Overview
A gamma-corrected LED controller peripheral designed for the DE10 FPGA board, built as a team project for ECE 2031 with me managing a 5-person group. The controller allows per-LED brightness control via a 16-bit register interface, with hardware gamma correction so the brightness feels visually natural rather than technically linear.
Technical Details
Hardware Design
- 10-bit LED selection mask for addressing individual LEDs
- 6-bit brightness control per LED via 16-bit register interface
- Logarithmic lookup table (LUT) implementing gamma correction
- Full FPGA peripheral integration with SCOMP instruction interfacing
Why Gamma Correction Human brightness perception is logarithmic, not linear. As a result, a raw linear brightness value stepping from 0 to 63 evenly looks like most of the visible change happens at the low end, with the top half barely noticeable.

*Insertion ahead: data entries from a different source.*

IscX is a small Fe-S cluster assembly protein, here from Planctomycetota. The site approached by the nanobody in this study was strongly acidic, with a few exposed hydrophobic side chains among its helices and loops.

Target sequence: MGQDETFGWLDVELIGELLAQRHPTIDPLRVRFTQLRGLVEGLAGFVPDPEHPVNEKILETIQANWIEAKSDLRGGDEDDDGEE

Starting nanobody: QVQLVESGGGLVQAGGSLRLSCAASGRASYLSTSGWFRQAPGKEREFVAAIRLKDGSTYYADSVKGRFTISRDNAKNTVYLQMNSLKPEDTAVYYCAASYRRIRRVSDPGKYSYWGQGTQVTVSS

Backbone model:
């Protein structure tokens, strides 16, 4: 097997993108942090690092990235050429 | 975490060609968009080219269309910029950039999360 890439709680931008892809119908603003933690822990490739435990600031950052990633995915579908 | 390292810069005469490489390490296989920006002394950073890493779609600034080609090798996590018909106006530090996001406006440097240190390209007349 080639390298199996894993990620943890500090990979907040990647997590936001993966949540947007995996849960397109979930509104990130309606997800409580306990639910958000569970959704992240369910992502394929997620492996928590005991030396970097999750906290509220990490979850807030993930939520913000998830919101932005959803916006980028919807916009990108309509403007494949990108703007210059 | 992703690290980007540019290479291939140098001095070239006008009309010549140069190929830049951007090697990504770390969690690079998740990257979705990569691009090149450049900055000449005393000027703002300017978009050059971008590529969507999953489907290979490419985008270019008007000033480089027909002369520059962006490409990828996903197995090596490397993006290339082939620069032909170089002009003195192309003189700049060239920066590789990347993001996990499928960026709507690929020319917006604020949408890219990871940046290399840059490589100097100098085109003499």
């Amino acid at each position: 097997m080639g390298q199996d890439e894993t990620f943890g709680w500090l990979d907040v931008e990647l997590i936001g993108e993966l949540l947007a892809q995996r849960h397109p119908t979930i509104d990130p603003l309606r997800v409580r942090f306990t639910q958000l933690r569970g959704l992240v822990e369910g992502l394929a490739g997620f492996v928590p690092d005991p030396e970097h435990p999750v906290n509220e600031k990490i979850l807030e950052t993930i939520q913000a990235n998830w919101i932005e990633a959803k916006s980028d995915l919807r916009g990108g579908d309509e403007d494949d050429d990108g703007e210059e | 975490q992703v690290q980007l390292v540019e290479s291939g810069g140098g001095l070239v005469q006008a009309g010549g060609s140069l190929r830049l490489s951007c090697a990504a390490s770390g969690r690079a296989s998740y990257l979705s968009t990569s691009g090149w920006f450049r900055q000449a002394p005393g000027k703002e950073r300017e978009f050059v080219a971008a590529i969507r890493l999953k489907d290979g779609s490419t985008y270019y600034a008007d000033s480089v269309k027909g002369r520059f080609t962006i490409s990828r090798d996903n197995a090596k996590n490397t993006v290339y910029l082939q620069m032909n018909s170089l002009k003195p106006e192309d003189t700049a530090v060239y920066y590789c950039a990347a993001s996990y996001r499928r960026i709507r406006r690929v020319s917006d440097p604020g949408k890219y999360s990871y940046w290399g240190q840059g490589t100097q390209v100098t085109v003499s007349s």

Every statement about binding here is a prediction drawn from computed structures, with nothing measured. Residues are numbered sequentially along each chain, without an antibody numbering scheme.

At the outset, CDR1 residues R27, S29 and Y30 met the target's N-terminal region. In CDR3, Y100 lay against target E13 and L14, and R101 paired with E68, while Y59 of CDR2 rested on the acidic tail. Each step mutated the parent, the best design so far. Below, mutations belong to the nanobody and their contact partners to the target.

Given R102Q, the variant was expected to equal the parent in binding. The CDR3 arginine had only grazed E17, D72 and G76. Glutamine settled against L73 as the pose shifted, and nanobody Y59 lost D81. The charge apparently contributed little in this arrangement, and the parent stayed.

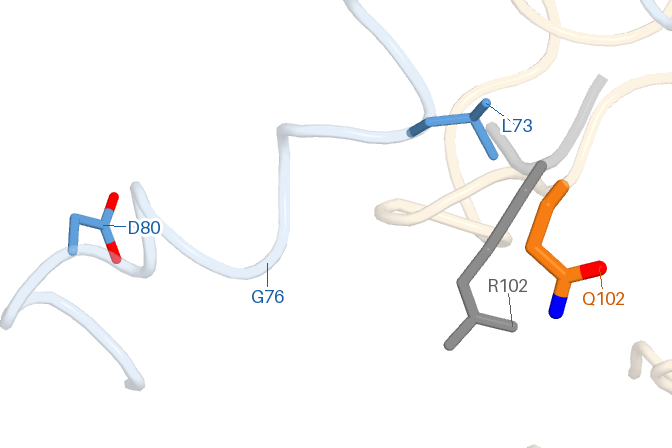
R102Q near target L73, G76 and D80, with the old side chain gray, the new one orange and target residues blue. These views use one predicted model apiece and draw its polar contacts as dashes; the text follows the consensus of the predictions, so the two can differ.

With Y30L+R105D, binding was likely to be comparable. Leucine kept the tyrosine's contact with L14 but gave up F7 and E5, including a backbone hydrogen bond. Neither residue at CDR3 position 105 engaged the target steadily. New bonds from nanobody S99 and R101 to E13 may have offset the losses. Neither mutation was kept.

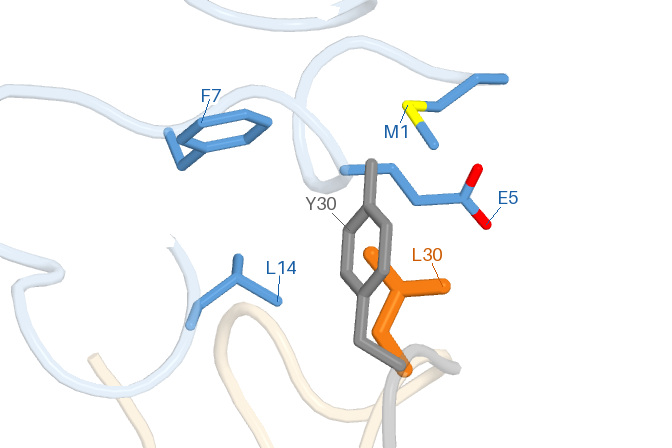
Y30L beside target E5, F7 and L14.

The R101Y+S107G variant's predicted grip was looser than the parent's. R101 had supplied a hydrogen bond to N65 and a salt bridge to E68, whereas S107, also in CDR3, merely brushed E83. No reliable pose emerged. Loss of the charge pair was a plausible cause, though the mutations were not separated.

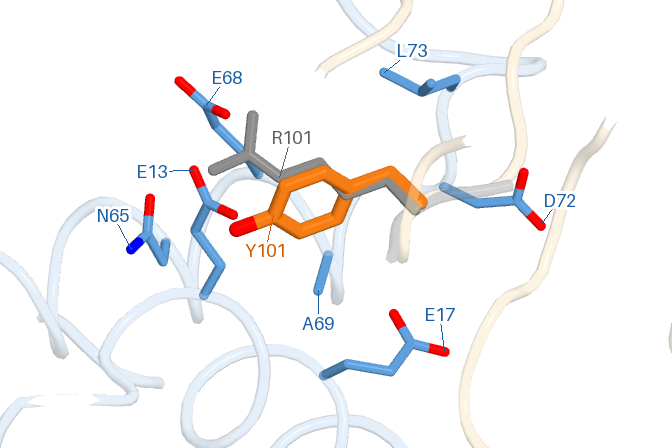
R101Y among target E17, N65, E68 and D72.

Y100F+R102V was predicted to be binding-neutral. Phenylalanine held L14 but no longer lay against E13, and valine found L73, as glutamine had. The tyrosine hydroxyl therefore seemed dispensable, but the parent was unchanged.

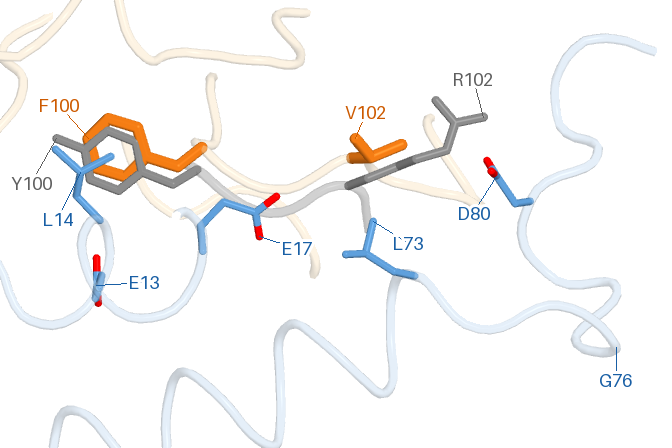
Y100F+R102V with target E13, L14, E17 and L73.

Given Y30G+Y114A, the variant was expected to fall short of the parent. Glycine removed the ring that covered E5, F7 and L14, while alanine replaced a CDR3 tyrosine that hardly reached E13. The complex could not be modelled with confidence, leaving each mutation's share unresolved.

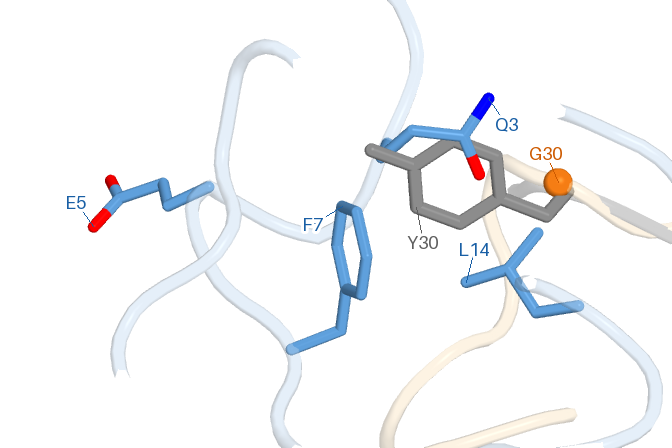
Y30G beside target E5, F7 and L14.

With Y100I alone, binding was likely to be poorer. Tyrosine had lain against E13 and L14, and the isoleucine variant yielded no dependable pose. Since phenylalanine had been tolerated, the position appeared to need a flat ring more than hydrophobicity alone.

The LUT maps linear input values to a logarithmic curve so the perceived brightness ramps feel smooth and even across the full range.
Verification
- Oscilloscope measurements to verify signal accuracy and timing
- Iterative simulation testing for visual response
- End-to-end integration testing on physical hardware
Team Led a 5-person team: managed task delegation, set timelines, tracked progress, and coordinated integration of hardware and software components for on-time delivery.
What I Learned
Leading a team on a hardware project is a different challenge than leading one on a software project. You can’t just merge branches and run tests. Integration means actual wires and signals, and when something doesn’t work, you have to figure out if the problem is in the logic, the timing, the physical connections, or someone’s misunderstanding of the spec.
The gamma correction piece was my favorite part technically. It’s a small thing but it made me think about how much of hardware design is really about the human on the other end. A technically correct output isn’t always a good output.